New review in Frontiers in Neuroendocrinology
Advances in brain imaging techniques over the past 20 years have given us unprecedented insight into the human brain. Yet the field has overlooked how the brain responds to major changes in sex hormone production. Beyond obscuring basic knowledge about the endocrine basis of brain function, this oversight places a disproportionate burden on women’s health.

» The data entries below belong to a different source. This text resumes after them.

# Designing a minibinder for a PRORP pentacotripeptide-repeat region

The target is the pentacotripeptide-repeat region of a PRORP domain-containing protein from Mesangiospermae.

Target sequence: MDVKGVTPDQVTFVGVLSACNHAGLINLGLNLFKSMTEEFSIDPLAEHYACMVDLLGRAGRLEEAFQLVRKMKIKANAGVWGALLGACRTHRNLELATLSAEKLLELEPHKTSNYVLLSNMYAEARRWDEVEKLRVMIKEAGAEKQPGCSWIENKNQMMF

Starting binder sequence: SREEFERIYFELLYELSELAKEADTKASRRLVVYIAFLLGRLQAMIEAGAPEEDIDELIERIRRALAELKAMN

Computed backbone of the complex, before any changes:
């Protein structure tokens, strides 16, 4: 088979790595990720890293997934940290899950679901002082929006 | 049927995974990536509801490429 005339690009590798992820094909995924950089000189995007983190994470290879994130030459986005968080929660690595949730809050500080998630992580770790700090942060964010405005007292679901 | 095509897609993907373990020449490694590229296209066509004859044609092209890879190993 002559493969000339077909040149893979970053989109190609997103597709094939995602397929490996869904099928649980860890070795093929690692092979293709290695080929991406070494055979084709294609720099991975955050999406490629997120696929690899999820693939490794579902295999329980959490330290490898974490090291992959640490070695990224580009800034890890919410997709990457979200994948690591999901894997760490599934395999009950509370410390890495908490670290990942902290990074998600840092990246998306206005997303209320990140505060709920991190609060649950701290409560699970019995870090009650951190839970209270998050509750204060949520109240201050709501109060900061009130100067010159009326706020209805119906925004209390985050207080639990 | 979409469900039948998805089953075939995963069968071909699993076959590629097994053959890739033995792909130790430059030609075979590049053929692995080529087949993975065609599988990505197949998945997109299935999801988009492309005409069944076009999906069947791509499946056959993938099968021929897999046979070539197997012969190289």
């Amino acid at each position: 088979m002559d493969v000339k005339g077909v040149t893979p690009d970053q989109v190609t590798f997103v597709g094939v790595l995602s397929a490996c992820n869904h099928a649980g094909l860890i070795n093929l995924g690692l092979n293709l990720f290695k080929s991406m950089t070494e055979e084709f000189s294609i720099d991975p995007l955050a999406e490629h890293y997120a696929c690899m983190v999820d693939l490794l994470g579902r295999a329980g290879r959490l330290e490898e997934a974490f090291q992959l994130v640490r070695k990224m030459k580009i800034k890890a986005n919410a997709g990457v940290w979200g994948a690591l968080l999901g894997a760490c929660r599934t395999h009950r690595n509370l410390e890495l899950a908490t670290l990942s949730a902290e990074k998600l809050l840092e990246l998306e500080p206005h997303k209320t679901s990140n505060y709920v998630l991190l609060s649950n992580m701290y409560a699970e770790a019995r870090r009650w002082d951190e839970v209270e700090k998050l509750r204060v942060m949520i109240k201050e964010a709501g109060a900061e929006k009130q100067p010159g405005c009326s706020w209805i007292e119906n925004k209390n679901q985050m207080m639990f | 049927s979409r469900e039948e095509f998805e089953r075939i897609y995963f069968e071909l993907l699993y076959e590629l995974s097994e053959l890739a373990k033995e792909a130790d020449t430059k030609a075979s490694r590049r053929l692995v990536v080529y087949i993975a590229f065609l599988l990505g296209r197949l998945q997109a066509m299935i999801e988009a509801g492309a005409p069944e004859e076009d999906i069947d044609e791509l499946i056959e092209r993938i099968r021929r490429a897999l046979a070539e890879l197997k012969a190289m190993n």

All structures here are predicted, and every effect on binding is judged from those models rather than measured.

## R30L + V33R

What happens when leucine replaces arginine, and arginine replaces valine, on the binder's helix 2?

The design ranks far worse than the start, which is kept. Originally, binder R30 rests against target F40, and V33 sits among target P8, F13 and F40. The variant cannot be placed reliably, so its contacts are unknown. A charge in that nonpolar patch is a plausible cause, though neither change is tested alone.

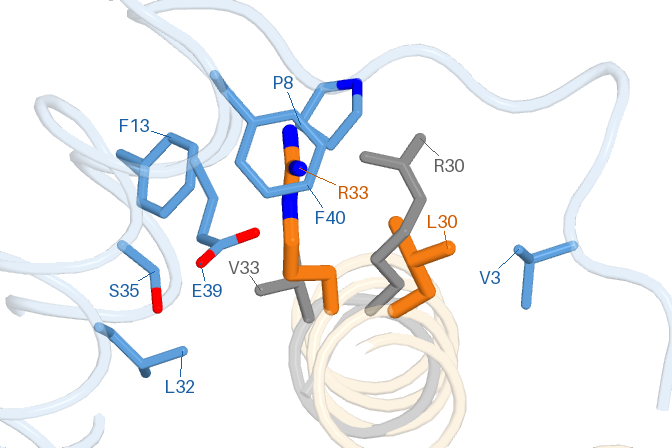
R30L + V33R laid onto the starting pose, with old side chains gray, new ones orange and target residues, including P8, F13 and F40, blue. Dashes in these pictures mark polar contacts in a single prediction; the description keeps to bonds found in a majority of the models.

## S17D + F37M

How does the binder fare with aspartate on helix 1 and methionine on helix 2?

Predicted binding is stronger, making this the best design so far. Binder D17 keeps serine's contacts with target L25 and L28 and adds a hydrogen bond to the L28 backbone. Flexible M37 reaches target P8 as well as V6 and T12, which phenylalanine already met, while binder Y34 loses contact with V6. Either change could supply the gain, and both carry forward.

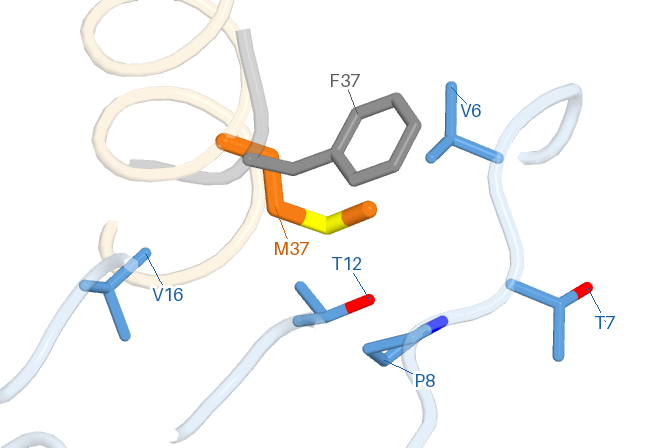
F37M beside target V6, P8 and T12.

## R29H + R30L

"The scientific body of knowledge - whose body does it serve? A spotlight on oral contraceptives and women's health factors in neuroimaging" is now out in a special issue of Frontiers in Neuroendocrinology on women's brain health.
Summary:
Women constitute half of the world’s population, yet neuroscience research does not serve the sexes equally. Fifty years of preclinical animal evidence documents the tightly-coupled relationship between our endocrine and nervous systems, yet human neuroimaging studies rarely consider how endocrine factors shape the structural and functional architecture of the human brain. Here, we quantify several blind spots in neuroimaging research, which overlooks aspects of the human condition that impact women’s health (e.g. the menstrual cycle, hormonal contraceptives, pregnancy, menopause). Next, we illuminate potential consequences of this oversight: today over 100 million women use oral hormonal contraceptives, yet relatively few investigations have systematically examined whether disrupting endogenous hormone production impacts the brain. We close by presenting a roadmap for progress, highlighting the University of California Women’s Brain Initiative which is addressing unmet needs in women’s health research.